Data items:
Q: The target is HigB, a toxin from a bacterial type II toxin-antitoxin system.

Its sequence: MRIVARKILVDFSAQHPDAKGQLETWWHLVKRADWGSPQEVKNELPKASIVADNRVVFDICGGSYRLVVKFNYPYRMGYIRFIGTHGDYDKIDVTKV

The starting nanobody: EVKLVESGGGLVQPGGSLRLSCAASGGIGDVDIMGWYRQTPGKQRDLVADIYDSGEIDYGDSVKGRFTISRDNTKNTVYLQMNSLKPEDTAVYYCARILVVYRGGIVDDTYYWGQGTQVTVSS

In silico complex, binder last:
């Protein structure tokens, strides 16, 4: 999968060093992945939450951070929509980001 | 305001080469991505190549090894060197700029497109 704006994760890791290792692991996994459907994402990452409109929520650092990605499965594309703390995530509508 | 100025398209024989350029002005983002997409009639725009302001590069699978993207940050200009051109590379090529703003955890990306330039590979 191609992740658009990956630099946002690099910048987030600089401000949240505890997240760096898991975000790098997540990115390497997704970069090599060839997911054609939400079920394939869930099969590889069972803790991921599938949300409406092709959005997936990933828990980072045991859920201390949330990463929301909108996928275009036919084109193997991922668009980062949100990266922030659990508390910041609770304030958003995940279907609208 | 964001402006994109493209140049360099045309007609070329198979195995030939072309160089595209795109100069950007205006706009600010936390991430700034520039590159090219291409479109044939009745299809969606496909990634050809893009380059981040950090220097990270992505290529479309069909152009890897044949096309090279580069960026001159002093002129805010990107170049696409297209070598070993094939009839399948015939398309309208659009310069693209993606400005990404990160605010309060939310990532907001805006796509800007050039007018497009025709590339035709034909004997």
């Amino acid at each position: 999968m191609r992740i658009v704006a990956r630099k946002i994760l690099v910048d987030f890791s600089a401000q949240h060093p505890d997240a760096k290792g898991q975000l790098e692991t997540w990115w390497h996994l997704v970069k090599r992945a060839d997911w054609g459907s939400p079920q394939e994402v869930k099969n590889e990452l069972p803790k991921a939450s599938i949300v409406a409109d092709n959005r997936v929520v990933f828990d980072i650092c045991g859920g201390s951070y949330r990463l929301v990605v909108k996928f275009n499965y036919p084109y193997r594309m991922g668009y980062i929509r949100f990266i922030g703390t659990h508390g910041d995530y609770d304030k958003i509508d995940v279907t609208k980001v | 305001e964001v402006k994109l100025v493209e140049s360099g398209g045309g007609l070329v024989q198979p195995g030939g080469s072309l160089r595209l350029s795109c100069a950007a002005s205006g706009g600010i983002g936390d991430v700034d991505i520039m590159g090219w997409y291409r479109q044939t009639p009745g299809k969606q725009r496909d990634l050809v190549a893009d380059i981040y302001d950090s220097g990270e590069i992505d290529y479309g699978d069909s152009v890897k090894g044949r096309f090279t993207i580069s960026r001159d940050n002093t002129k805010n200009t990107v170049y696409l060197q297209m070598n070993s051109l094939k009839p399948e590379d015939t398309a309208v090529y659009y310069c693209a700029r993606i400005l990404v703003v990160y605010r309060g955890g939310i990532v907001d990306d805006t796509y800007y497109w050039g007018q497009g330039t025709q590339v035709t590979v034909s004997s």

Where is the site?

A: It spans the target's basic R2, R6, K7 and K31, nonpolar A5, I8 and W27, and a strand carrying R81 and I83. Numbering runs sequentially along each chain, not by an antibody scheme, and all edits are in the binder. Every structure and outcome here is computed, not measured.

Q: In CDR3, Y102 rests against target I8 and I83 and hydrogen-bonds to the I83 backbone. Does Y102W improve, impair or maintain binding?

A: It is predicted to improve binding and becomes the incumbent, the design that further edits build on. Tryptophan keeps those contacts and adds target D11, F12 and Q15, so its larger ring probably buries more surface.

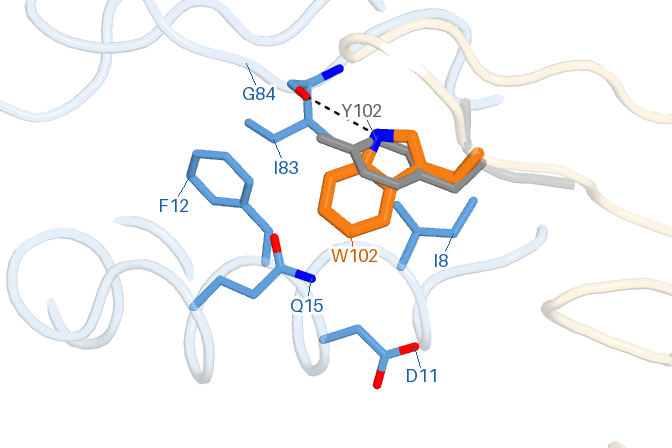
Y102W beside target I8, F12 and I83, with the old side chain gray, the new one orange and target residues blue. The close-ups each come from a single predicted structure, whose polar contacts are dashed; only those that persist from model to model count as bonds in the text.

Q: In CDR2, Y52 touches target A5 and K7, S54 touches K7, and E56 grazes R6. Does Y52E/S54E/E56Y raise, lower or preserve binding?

▸ Work task
From the entries above, extract each line containing "binder".

▸ Your response
In silico complex, binder last:
A: It spans the target's basic R2, R6, K7 and K31, nonpolar A5, I8 and W27, and a strand carrying R81 and I83. Numbering runs sequentially along each chain, not by an antibody scheme, and all edits are in the binder. Every structure and outcome here is computed, not measured.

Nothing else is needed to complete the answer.